Nothing like this had ever happened before - the total destruction of the national currency, plus the wiping out of people's savings and businesses. On top of this came a global depression. Germany had no choice but to succumb to debt slavery under international (mainly Jewish) bankers until 1933, when the National Socialists came to power. At that point the German government thwarted the international banking cartels by issuing its own money. World Jewry responded by declaring a global boycott against Germany.

Hitler began a national credit program by devising a plan of public works that included flood control, repair of public buildings and private residences, and construction of new roads, bridges, canals, and port facilities. All these were paid for with money that no longer came from the private international bankers.

The projected cost of these various programs was fixed at one billion units of the national currency. To pay for this, the German government (not the international bankers) issued bills of exchange, called Labor Treasury Certificates. In this way the National Socialists put millions of people to work, and paid them with Treasury Certificates.

Under the National Socialists, Germany’s money wasn't backed by gold (which was owned by the international bankers). It was essentially a receipt for labor and materials delivered to the government. Hitler said, "For every mark issued, we required the equivalent of a mark's worth of work done, or goods produced." The government paid workers in Certificates. Workers spent those Certificates on other goods and services, thus creating more jobs for more people. In this way the German people climbed out of the crushing debt imposed on them by the international bankers.

Within two years, the unemployment problem had been solved, and Germany was back on its feet. It had a solid, stable currency, with no debt, and no inflation, at a time when millions of people in the United States and other Western countries (controlled by international bankers) were still out of work. Within five years, Germany went from the poorest nation in Europe to the richest.

Germany even managed to restore foreign trade, despite the international bankers’ denial of foreign credit to Germany, and despite the global boycott by Jewish-owned industries. Germany succeeded in this by exchanging equipment and commodities directly with other countries, using a barter system that cut the bankers out of the picture. Germany flourished, since barter eliminates national debt and trade deficits. (Venezuela does the same thing today when it trades oil for commodities, plus medical help, and so on. Hence the bankers are trying to squeeze Venezuela.)

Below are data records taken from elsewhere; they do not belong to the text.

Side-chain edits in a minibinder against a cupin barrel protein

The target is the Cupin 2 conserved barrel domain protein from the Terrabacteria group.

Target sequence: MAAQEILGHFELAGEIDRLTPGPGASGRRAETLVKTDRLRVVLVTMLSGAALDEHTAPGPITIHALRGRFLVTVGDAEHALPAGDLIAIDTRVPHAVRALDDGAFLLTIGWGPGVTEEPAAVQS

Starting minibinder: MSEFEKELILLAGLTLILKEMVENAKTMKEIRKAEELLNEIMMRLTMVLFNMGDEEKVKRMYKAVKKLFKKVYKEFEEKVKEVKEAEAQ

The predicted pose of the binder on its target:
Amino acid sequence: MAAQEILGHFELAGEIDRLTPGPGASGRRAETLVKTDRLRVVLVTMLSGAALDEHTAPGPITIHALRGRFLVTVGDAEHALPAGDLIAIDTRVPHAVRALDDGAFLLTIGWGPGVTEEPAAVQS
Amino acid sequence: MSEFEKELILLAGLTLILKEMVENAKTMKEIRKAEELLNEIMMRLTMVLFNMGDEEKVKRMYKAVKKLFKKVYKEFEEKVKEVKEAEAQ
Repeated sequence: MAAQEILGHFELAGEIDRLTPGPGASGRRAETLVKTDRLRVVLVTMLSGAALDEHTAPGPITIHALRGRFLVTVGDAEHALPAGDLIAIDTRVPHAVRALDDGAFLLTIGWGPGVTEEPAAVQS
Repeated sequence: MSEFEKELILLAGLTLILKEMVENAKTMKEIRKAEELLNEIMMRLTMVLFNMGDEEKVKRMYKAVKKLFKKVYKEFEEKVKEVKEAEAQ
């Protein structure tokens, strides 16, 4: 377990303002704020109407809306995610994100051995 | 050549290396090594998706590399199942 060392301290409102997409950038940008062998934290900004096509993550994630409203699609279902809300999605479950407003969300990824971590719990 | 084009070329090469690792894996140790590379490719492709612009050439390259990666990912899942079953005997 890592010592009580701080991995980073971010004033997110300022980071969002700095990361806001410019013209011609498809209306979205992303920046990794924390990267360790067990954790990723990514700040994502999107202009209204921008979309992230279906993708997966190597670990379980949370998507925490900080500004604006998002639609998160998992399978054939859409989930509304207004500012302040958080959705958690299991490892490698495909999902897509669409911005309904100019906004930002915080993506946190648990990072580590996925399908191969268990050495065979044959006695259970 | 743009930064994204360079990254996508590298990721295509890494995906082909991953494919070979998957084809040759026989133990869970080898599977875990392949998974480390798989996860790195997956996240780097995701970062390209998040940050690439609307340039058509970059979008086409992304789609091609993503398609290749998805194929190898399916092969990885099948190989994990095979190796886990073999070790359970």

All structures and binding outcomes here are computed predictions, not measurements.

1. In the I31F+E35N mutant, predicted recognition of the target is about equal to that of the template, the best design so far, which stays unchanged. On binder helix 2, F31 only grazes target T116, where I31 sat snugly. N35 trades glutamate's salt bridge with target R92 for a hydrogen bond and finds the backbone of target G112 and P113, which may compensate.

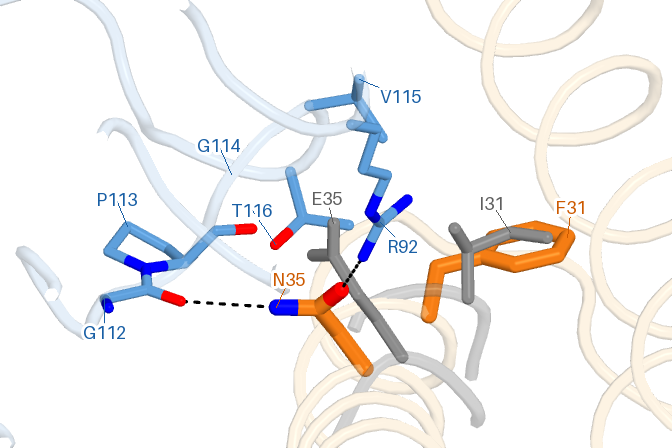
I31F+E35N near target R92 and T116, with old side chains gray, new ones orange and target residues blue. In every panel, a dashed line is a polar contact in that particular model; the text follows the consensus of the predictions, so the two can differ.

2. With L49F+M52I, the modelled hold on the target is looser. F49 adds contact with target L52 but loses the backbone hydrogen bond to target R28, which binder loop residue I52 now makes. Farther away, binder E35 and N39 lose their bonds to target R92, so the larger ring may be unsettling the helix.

Germany's economic freedom was short-lived; but it left several monuments, including the famous Autobahn, the world's first extensive superhighway.

Hjalmar Schacht, a Rothschild agent who was temporarily head of the German central bank, summed it up thus… An American banker had commented, "Dr. Schacht, you should come to America. We've lots of money and that's real banking." Schacht replied, "You should come to Berlin. We don't have money. That's real banking."

(Schact, the Rothschild agent, actually supported the private international bankers against Germany, and was rewarded by having all charges against him dropped at the Nuremberg trials.)

This economic freedom made Hitler extremely popular with the German people. Germany was rescued from English economic theory, which says that all currency must be borrowed against the gold owned by a private and secretive banking cartel -- such as the Federal Reserve, or the Central Bank of Europe -- rather than issued by the government for the benefit of the people.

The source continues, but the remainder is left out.